Il tragitto tortuoso dal Monte Fato di Tolkien ai cavalieri antiqui di Ariosto, passando per il mio motorino, lo si compie essenzialmente grazie a un miracoloso libretto di Ottavio Fatica, Lost in Translation, che uscirà dopodomani per le edizioni Adelphi. Avendo io studiato il nonsense britannico per la mia tesi di laurea, questo poeta anglista (traduttore magnifico dei Limerick di Edward Lear, oltre che di Tolkien medesimo e di Melville, Kipling, Yeats) è uno dei miei miti dai tempi dell’università.

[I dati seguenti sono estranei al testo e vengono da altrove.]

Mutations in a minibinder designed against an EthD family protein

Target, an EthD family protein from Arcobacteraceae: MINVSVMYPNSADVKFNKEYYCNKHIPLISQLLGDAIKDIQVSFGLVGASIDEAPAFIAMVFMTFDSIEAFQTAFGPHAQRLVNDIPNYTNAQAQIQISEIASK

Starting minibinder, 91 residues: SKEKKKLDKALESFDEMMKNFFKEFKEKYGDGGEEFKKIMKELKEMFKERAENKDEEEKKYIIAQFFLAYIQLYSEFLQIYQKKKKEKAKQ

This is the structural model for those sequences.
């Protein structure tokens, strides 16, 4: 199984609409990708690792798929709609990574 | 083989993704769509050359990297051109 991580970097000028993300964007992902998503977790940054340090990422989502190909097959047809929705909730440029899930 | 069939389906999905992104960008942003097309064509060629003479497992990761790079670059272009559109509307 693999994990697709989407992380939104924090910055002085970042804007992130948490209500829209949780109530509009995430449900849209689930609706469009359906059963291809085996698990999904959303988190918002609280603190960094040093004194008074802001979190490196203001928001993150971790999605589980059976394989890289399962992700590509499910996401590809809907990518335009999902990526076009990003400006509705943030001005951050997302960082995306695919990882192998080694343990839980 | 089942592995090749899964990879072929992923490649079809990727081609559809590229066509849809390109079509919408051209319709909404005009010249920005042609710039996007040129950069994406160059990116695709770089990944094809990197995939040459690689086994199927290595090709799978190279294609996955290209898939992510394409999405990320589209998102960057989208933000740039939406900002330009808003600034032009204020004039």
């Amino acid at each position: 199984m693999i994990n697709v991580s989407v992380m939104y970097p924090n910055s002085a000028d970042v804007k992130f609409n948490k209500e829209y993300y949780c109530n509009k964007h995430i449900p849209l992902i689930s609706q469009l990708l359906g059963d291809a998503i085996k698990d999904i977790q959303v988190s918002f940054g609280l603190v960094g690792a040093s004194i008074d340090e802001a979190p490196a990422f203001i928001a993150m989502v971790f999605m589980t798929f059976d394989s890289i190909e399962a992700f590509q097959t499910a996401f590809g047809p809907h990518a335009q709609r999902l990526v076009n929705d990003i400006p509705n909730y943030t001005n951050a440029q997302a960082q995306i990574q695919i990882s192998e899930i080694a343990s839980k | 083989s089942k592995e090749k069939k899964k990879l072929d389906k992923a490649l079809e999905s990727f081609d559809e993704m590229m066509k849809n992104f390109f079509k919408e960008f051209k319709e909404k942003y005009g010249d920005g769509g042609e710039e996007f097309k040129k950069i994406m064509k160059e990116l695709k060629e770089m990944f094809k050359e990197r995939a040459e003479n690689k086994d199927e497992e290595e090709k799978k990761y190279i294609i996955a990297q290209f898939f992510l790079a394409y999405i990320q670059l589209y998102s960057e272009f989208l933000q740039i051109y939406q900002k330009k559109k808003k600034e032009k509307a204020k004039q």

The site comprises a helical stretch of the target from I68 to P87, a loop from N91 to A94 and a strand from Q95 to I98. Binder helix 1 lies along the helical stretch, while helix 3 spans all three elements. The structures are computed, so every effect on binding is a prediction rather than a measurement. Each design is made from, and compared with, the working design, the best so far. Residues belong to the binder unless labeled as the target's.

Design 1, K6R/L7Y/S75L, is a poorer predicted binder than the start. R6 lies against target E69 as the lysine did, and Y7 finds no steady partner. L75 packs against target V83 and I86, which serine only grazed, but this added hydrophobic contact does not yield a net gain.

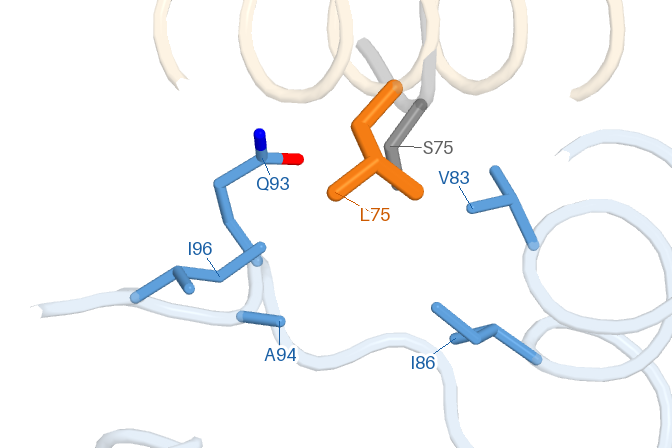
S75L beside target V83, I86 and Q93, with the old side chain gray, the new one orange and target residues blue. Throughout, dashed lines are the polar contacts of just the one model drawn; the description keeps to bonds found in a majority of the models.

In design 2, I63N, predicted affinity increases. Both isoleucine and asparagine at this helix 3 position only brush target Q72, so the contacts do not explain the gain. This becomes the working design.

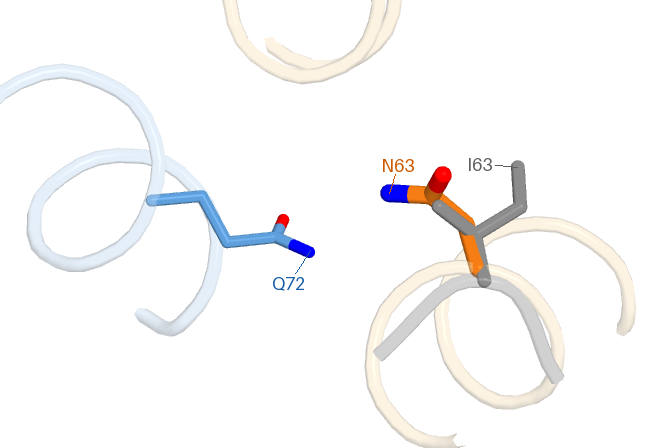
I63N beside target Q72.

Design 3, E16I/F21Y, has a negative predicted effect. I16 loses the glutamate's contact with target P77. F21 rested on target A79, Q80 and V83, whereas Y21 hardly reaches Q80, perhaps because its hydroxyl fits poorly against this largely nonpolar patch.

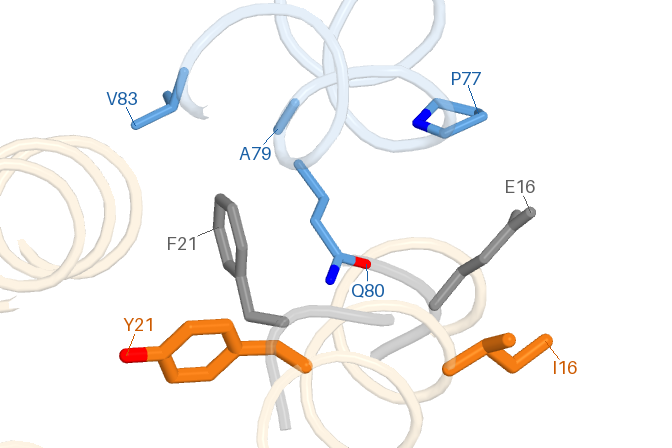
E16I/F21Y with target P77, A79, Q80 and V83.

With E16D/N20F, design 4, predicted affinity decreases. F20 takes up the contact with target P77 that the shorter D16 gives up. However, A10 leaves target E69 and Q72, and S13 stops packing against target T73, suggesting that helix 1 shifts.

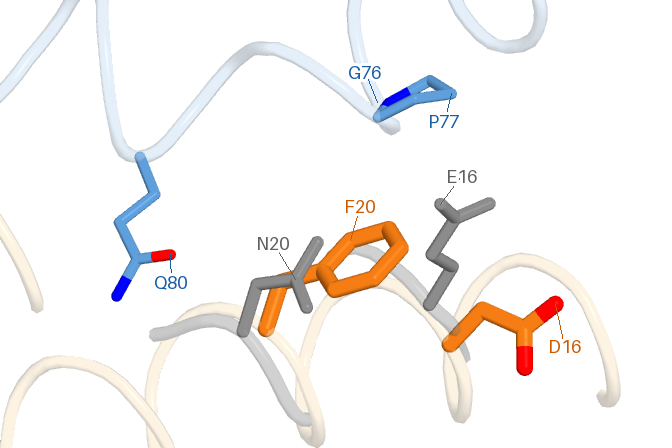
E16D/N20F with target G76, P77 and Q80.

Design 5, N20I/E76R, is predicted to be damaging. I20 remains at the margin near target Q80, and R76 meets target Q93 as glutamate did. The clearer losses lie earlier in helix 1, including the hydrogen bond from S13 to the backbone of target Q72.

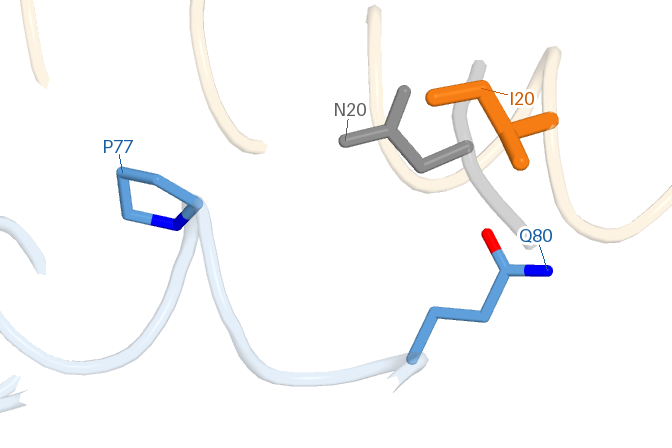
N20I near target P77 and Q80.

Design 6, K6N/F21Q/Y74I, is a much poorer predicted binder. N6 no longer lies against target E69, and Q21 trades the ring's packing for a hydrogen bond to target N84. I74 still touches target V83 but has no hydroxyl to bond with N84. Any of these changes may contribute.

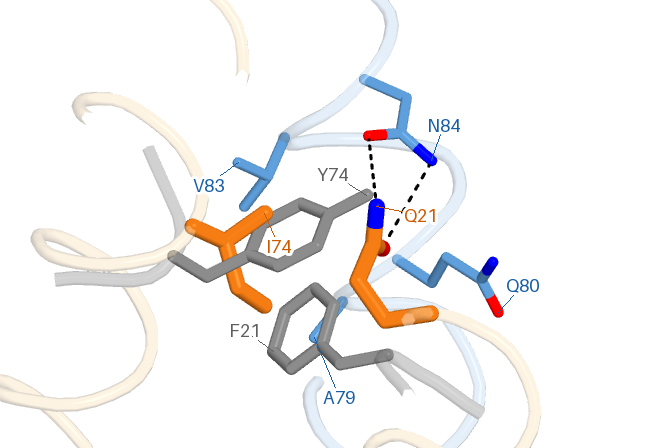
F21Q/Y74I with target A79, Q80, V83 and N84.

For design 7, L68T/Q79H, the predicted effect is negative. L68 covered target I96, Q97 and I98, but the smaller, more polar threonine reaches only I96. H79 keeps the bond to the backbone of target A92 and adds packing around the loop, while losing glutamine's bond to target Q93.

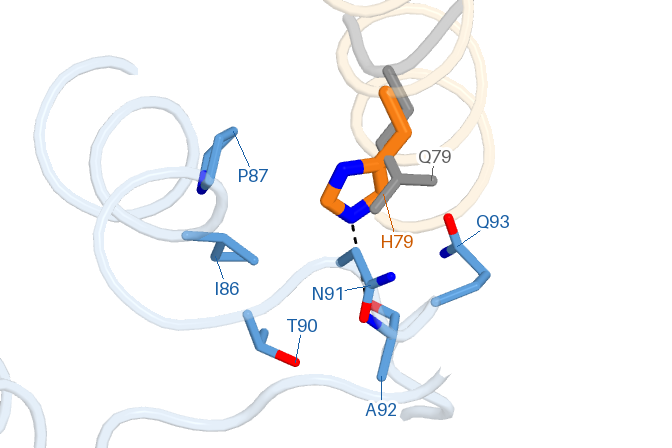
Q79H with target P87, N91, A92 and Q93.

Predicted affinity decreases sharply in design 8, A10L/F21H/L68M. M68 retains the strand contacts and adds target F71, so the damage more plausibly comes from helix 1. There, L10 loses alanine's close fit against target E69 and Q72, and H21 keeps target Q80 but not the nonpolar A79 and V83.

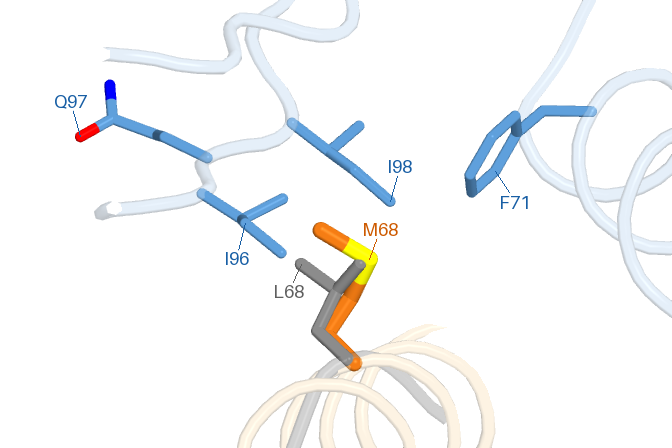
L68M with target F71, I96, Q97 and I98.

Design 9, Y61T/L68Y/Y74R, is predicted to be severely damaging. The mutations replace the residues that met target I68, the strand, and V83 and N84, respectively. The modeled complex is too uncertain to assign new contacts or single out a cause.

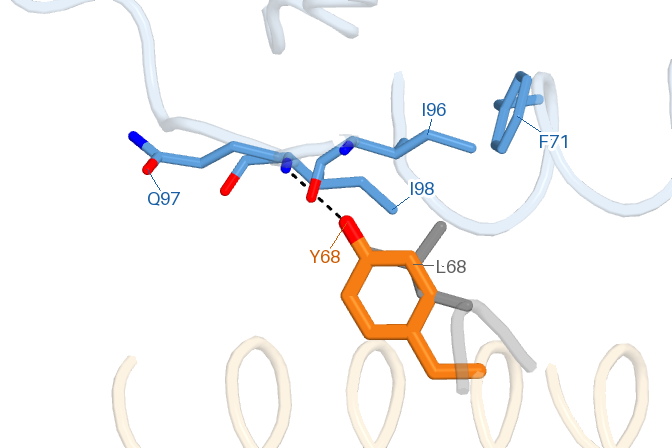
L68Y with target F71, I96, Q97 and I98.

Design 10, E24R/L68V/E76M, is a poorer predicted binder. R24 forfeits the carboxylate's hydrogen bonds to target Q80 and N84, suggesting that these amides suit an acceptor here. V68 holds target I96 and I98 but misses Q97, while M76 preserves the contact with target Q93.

Nelle poche dozzine di pagine di questa sua gemma d’imminente pubblicazione c’è il nettare di quel che ha capito traducendo alcune tra le più grandi voci letterarie di tutti i tempi.
Fatica si spiega con misteriosa chiarezza, come quegli insegnanti che ti fanno dimenticare di star seguendo una lezione: come il sire dei cavalli, Ombromanto, che in un baleno può trasportarti da un capo all’altro della Terra di mezzo facendoti scordare di aver viaggiato. Il viaggio, il trasporto, è la metafora chiave della sua fabulistica teoria della traduzione, e per questo le sue parole sugli hobbit mi hanno fatto capire più precisamente perché la pratica del condividere una sella tra maschi mi abbia acceso la voglia di spendere una giornata a scriverne.